Give back the whole listing below exactly.

*** Opening PROVIDED DATA ***

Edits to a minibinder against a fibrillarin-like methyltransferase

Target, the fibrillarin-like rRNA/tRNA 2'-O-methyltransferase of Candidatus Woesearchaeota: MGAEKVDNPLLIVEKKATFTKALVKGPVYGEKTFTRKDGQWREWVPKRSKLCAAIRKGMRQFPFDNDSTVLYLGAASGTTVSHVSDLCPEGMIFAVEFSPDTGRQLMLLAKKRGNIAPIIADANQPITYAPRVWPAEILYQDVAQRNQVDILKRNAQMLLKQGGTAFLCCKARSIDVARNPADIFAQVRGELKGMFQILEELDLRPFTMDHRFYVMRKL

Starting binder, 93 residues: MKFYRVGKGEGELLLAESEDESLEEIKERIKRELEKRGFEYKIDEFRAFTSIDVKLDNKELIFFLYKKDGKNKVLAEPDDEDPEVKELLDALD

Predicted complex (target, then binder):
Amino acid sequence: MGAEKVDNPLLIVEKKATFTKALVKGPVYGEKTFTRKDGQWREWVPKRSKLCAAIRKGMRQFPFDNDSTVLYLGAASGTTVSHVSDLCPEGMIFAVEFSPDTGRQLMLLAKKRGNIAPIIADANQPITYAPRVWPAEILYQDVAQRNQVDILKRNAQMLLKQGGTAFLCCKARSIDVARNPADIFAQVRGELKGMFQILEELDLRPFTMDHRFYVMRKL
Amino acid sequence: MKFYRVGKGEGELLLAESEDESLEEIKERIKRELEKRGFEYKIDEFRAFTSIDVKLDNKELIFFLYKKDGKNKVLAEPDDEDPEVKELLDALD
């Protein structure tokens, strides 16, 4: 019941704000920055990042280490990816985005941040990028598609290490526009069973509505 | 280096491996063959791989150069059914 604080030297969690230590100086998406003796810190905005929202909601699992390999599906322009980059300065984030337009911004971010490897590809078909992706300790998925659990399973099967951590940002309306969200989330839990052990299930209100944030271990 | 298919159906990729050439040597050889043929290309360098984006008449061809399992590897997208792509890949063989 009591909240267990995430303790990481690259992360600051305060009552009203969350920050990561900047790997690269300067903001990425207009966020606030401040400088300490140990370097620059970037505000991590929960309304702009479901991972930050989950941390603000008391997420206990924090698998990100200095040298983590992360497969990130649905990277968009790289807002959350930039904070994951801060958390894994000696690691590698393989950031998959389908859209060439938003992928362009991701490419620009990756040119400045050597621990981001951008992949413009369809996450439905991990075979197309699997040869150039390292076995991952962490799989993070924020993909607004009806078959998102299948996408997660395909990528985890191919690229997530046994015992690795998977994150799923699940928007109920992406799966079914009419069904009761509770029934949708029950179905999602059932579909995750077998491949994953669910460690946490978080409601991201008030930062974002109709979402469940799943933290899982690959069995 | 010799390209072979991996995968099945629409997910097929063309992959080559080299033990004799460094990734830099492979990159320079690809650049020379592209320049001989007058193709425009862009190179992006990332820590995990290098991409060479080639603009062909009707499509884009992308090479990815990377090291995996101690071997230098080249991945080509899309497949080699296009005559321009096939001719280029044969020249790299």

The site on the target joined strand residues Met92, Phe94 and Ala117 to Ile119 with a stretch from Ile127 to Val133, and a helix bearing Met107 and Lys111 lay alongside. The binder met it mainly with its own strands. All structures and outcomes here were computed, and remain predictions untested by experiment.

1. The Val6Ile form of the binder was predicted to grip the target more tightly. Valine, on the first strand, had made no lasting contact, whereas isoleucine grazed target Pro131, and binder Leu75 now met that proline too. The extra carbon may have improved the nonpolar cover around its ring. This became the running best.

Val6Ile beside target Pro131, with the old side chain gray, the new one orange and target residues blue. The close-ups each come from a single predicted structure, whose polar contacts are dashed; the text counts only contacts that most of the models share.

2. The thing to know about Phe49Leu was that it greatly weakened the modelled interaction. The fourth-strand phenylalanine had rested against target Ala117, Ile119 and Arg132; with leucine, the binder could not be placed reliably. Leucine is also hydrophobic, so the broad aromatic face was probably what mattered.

*** Closing PROVIDED DATA ***

§ **WRITTEN ANSWER**
Edits to a minibinder against a fibrillarin-like methyltransferase

Target, the fibrillarin-like rRNA/tRNA 2'-O-methyltransferase of Candidatus Woesearchaeota: MGAEKVDNPLLIVEKKATFTKALVKGPVYGEKTFTRKDGQWREWVPKRSKLCAAIRKGMRQFPFDNDSTVLYLGAASGTTVSHVSDLCPEGMIFAVEFSPDTGRQLMLLAKKRGNIAPIIADANQPITYAPRVWPAEILYQDVAQRNQVDILKRNAQMLLKQGGTAFLCCKARSIDVARNPADIFAQVRGELKGMFQILEELDLRPFTMDHRFYVMRKL

Starting binder, 93 residues: MKFYRVGKGEGELLLAESEDESLEEIKERIKRELEKRGFEYKIDEFRAFTSIDVKLDNKELIFFLYKKDGKNKVLAEPDDEDPEVKELLDALD

Predicted complex (target, then binder):
Amino acid sequence: MGAEKVDNPLLIVEKKATFTKALVKGPVYGEKTFTRKDGQWREWVPKRSKLCAAIRKGMRQFPFDNDSTVLYLGAASGTTVSHVSDLCPEGMIFAVEFSPDTGRQLMLLAKKRGNIAPIIADANQPITYAPRVWPAEILYQDVAQRNQVDILKRNAQMLLKQGGTAFLCCKARSIDVARNPADIFAQVRGELKGMFQILEELDLRPFTMDHRFYVMRKL
Amino acid sequence: MKFYRVGKGEGELLLAESEDESLEEIKERIKRELEKRGFEYKIDEFRAFTSIDVKLDNKELIFFLYKKDGKNKVLAEPDDEDPEVKELLDALD
């Protein structure tokens, strides 16, 4: 019941704000920055990042280490990816985005941040990028598609290490526009069973509505 | 280096491996063959791989150069059914 604080030297969690230590100086998406003796810190905005929202909601699992390999599906322009980059300065984030337009911004971010490897590809078909992706300790998925659990399973099967951590940002309306969200989330839990052990299930209100944030271990 | 298919159906990729050439040597050889043929290309360098984006008449061809399992590897997208792509890949063989 009591909240267990995430303790990481690259992360600051305060009552009203969350920050990561900047790997690269300067903001990425207009966020606030401040400088300490140990370097620059970037505000991590929960309304702009479901991972930050989950941390603000008391997420206990924090698998990100200095040298983590992360497969990130649905990277968009790289807002959350930039904070994951801060958390894994000696690691590698393989950031998959389908859209060439938003992928362009991701490419620009990756040119400045050597621990981001951008992949413009369809996450439905991990075979197309699997040869150039390292076995991952962490799989993070924020993909607004009806078959998102299948996408997660395909990528985890191919690229997530046994015992690795998977994150799923699940928007109920992406799966079914009419069904009761509770029934949708029950179905999602059932579909995750077998491949994953669910460690946490978080409601991201008030930062974002109709979402469940799943933290899982690959069995 | 010799390209072979991996995968099945629409997910097929063309992959080559080299033990004799460094990734830099492979990159320079690809650049020379592209320049001989007058193709425009862009190179992006990332820590995990290098991409060479080639603009062909009707499509884009992308090479990815990377090291995996101690071997230098080249991945080509899309497949080699296009005559321009096939001719280029044969020249790299």

The site on the target joined strand residues Met92, Phe94 and Ala117 to Ile119 with a stretch from Ile127 to Val133, and a helix bearing Met107 and Lys111 lay alongside. The binder met it mainly with its own strands. All structures and outcomes here were computed, and remain predictions untested by experiment.

1. The Val6Ile form of the binder was predicted to grip the target more tightly. Valine, on the first strand, had made no lasting contact, whereas isoleucine grazed target Pro131, and binder Leu75 now met that proline too. The extra carbon may have improved the nonpolar cover around its ring. This became the running best.

Val6Ile beside target Pro131, with the old side chain gray, the new one orange and target residues blue. The close-ups each come from a single predicted structure, whose polar contacts are dashed; the text counts only contacts that most of the models share.

2. The thing to know about Phe49Leu was that it greatly weakened the modelled interaction. The fourth-strand phenylalanine had rested against target Ala117, Ile119 and Arg132; with leucine, the binder could not be placed reliably. Leucine is also hydrophobic, so the broad aromatic face was probably what mattered.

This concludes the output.